Creating and executing policies to address urgent problems can be likened to an “optimization problem”, which requires political commitment, efficient governance, sufficient resources, and accurate data. In the case of the COVID-19 pandemic, India took an “optimization” approach, which led to the allocation of the necessary resources and attention to effectively address the issue. There are valuable insights that can be drawn from this approach to improve India’s efforts in achieving its SDG targets.

  • The success of India’s COVID-19 vaccination program and comprehensive relief package was largely due to the strong and consistent political leadership supported by a responsive administrative structure at all levels, from national to district.
    • This successful synergy was willing to learn and make adjustments in real-time.
    • It is now imperative to establish a similar assessment-oriented ethos that supports achieving India’s district-level SDGs with adequate support.
  • The second lesson from India’s success with COVID-19 is attributed to the digital infrastructure and new initiatives such as Co-WIN data platform and Aarogya Setu application.
    • India needs to establish a unified and public data platform for managing population health.
    • This can be achieved by integrating the existing siloed platforms into a single digital resource that is accessible to district administrators, state officials, and national policymakers.
  • Executing a targeted SDG strategy at scale requires the same sense of urgency demonstrated in India’s COVID-19 relief package.
    • The Indian government’s implementation of the ₹70 lakh crore Pradhan Mantri Garib Kalyan Yojana, later increased to nearly ₹6.29 lakh crore, in March 2020, which supported 800 million people, is an example of such a proactive programme.
    • This relief package included spending on direct in-kind and economic support, as well as measures aimed at reviving the economy, small businesses, and agriculture.
    • By mitigating the negative impacts of COVID-19, particularly for vulnerable and socio-economically disadvantaged groups, it exemplified the importance of a government-supported programme focused on improving people’s well-being.
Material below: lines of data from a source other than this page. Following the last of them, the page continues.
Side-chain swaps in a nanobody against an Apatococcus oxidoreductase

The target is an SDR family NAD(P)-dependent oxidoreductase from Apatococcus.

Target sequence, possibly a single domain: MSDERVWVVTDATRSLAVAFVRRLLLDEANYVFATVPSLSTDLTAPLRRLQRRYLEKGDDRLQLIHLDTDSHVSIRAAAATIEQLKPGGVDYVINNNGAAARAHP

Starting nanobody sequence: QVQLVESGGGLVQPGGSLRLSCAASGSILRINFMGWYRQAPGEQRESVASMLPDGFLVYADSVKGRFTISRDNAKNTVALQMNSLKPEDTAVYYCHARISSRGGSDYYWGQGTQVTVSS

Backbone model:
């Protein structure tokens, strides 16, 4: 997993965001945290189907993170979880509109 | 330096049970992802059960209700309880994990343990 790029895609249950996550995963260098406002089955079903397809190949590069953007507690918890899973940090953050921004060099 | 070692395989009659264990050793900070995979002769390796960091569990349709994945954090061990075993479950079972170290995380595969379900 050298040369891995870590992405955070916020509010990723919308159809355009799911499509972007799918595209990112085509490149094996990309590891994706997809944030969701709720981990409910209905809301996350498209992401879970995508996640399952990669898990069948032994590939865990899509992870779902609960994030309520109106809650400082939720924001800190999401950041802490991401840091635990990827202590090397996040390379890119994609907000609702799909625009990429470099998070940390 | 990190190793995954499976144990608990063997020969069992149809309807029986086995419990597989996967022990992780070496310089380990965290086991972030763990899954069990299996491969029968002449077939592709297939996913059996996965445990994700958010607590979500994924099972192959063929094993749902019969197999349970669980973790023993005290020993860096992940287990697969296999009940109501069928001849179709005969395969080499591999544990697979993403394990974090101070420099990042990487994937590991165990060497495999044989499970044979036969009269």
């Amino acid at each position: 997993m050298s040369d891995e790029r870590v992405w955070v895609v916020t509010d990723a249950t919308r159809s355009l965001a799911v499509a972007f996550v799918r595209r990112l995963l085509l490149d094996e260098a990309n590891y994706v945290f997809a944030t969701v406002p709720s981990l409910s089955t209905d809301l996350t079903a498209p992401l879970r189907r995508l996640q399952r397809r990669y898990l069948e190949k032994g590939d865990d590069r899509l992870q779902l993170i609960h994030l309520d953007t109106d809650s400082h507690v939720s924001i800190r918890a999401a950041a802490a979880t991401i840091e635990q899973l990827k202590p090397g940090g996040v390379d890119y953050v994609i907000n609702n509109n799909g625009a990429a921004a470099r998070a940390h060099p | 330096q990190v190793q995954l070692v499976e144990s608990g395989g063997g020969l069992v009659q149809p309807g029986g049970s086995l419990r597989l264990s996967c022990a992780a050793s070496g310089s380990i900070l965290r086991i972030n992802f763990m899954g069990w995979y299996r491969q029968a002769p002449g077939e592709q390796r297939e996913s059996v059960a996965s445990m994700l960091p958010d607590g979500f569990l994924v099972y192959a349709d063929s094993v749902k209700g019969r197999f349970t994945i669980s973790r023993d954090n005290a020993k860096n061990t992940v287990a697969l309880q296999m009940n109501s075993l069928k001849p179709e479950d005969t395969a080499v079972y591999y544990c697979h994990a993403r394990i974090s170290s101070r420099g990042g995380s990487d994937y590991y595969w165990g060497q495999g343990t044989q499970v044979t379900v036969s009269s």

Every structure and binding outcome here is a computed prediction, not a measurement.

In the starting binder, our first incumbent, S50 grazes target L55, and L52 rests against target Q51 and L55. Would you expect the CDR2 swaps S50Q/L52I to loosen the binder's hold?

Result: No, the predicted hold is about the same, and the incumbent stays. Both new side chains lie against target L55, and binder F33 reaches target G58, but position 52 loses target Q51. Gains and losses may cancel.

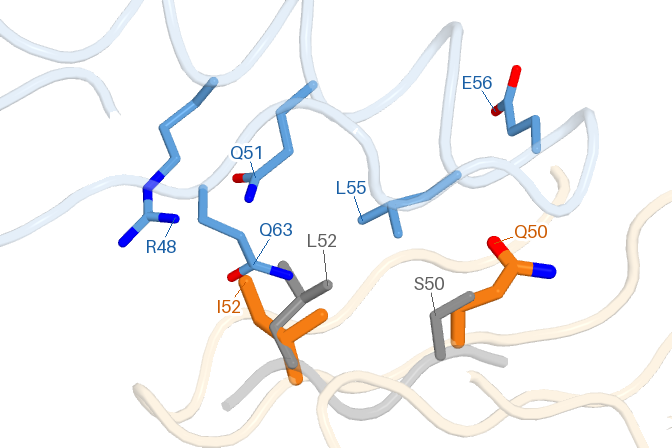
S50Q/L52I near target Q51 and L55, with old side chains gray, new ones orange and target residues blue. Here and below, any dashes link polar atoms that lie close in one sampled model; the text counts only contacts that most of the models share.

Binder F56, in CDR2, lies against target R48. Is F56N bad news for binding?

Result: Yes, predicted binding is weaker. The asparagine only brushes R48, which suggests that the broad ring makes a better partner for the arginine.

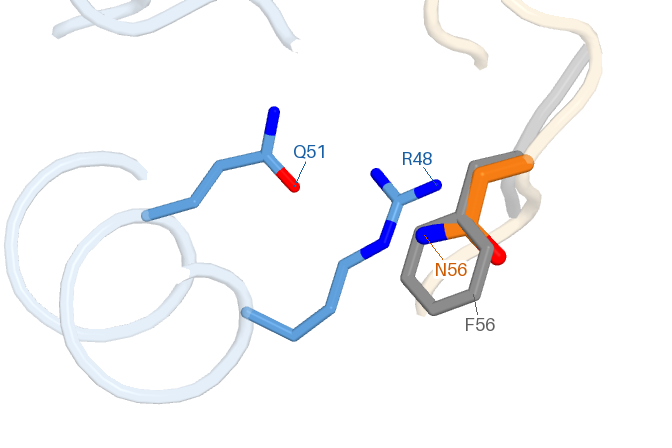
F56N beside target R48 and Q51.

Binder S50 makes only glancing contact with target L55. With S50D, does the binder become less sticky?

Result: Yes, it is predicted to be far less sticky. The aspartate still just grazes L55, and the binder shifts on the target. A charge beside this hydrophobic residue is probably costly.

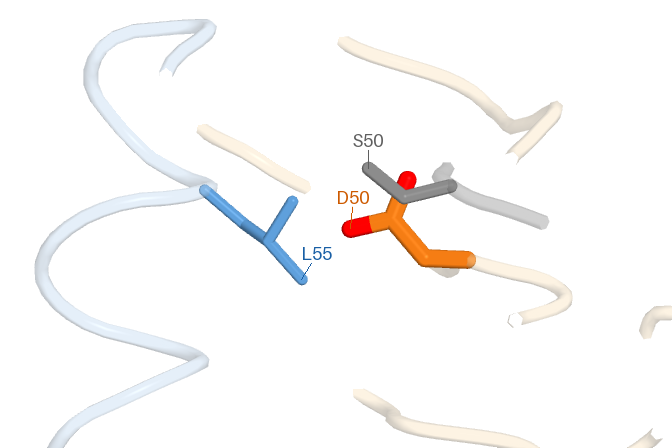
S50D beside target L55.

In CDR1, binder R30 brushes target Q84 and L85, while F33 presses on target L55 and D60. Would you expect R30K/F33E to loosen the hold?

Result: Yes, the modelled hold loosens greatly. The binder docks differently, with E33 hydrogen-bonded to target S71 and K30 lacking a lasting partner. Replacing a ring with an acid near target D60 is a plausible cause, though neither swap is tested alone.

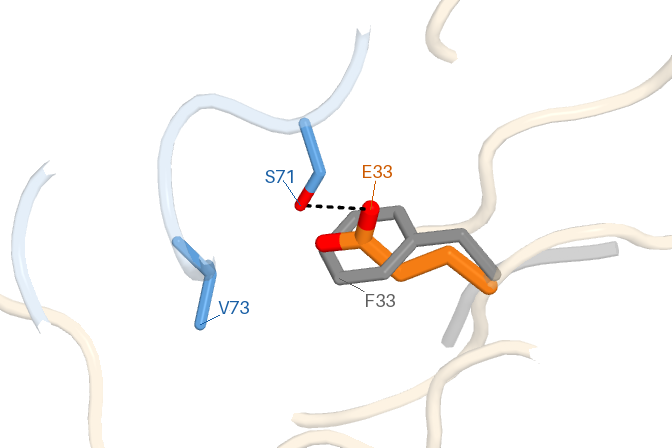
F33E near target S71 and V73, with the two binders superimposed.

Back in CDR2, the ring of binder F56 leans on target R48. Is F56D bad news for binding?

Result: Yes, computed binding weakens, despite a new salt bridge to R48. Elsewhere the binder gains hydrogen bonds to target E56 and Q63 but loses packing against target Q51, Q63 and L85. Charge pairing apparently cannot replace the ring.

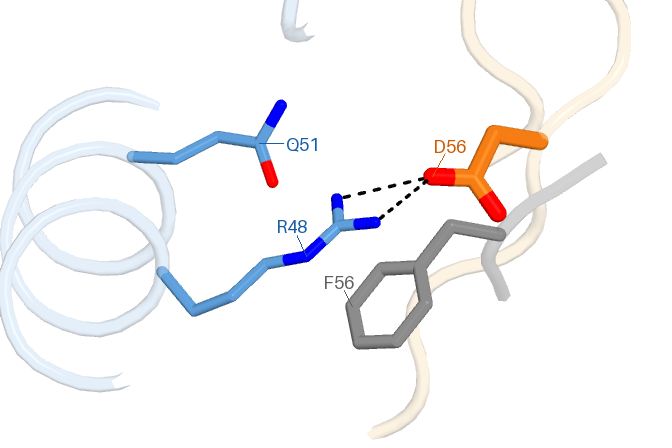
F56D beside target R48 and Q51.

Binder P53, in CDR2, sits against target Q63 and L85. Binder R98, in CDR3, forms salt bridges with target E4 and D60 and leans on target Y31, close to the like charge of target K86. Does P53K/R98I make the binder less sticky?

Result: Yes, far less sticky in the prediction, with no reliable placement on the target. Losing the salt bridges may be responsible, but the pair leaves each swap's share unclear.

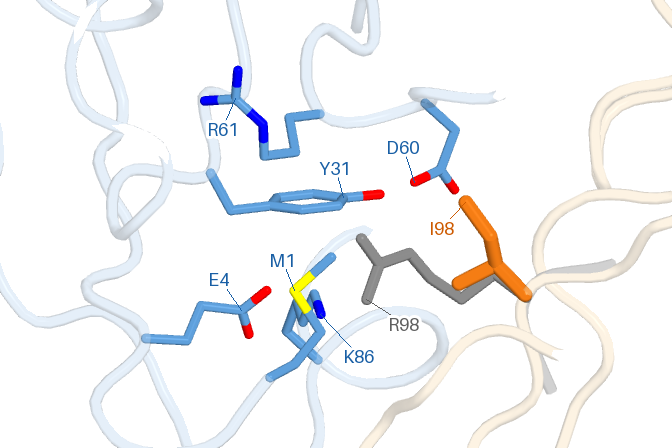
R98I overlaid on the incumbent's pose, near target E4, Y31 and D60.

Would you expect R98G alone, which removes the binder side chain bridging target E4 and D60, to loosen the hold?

India must chart a new policy course to meet the development aspirations of its billion-plus population in a sustainable and healthy manner, without historical precedent for a democratic and open economy.

  • However, India’s success in responding to the COVID-19 pandemic in a comprehensive and ambitious manner has demonstrated that delivering at scale is possible.
  • A similar pioneering and nationwide effort is necessary to meet the SDG targets, particularly those related to gender equality, basic quality infrastructure, and population health and well-being.